[Records excerpted from a collection]
* * * *

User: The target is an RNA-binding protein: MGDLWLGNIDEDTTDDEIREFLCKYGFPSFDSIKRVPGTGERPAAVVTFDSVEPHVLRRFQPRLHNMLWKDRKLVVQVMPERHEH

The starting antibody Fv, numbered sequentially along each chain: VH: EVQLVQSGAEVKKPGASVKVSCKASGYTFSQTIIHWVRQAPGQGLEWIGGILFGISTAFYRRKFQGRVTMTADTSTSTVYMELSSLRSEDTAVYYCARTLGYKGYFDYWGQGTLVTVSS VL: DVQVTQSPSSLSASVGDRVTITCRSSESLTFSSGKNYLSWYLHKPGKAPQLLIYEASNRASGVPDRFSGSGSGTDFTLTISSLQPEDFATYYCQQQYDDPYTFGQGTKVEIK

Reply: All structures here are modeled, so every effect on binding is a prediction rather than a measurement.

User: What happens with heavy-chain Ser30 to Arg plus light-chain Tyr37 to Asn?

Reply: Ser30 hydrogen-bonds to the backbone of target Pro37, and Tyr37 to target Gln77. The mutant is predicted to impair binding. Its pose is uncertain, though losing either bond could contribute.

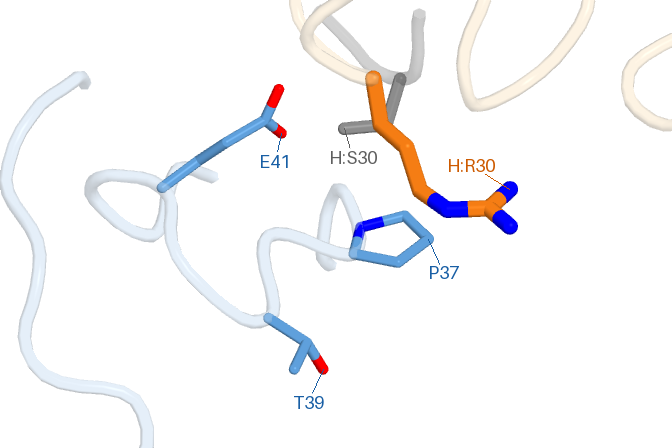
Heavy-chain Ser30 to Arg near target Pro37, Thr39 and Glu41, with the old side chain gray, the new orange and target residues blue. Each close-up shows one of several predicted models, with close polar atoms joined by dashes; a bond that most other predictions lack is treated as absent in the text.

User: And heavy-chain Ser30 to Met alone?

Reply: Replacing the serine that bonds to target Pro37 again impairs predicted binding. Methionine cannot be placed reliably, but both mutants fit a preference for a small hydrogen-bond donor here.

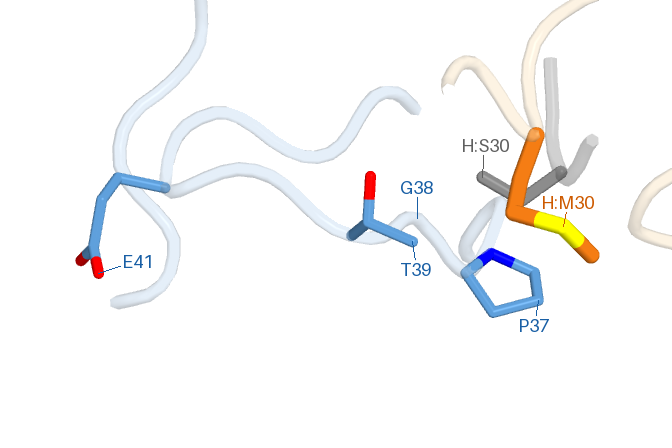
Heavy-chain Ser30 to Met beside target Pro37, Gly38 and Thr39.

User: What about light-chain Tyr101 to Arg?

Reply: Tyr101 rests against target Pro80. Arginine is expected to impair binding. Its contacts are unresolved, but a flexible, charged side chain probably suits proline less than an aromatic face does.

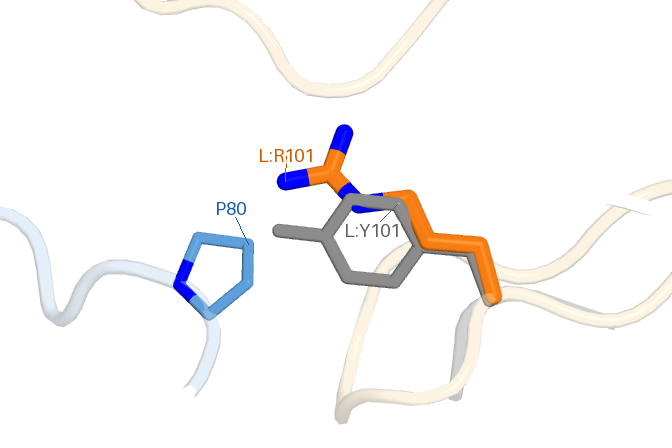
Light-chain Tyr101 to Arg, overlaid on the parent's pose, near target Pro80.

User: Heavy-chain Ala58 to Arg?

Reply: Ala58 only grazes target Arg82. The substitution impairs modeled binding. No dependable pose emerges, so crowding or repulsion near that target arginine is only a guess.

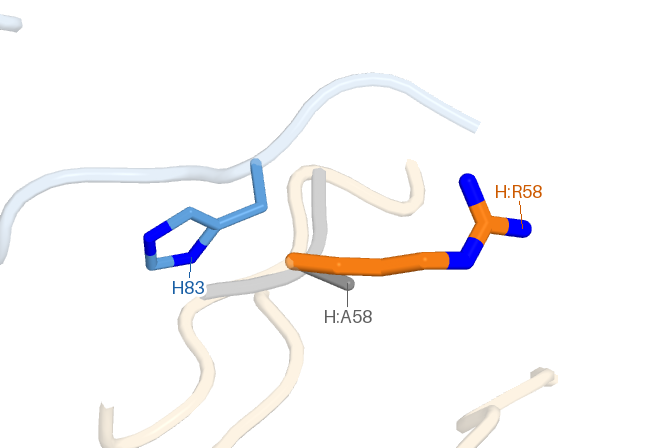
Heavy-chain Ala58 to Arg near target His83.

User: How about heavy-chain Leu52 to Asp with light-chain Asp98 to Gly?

* * * *

Task directions :: Copy out exactly the lines between the line containing "User: What happens" and the end of the entries, including both, and leave the pictures behind.

Output of the exercise ::
User: What happens with heavy-chain Ser30 to Arg plus light-chain Tyr37 to Asn?

Reply: Ser30 hydrogen-bonds to the backbone of target Pro37, and Tyr37 to target Gln77. The mutant is predicted to impair binding. Its pose is uncertain, though losing either bond could contribute.

Heavy-chain Ser30 to Arg near target Pro37, Thr39 and Glu41, with the old side chain gray, the new orange and target residues blue. Each close-up shows one of several predicted models, with close polar atoms joined by dashes; a bond that most other predictions lack is treated as absent in the text.

User: And heavy-chain Ser30 to Met alone?

Reply: Replacing the serine that bonds to target Pro37 again impairs predicted binding. Methionine cannot be placed reliably, but both mutants fit a preference for a small hydrogen-bond donor here.

Heavy-chain Ser30 to Met beside target Pro37, Gly38 and Thr39.

User: What about light-chain Tyr101 to Arg?

Reply: Tyr101 rests against target Pro80. Arginine is expected to impair binding. Its contacts are unresolved, but a flexible, charged side chain probably suits proline less than an aromatic face does.

Light-chain Tyr101 to Arg, overlaid on the parent's pose, near target Pro80.

User: Heavy-chain Ala58 to Arg?

Reply: Ala58 only grazes target Arg82. The substitution impairs modeled binding. No dependable pose emerges, so crowding or repulsion near that target arginine is only a guess.

Heavy-chain Ala58 to Arg near target His83.

User: How about heavy-chain Leu52 to Asp with light-chain Asp98 to Gly?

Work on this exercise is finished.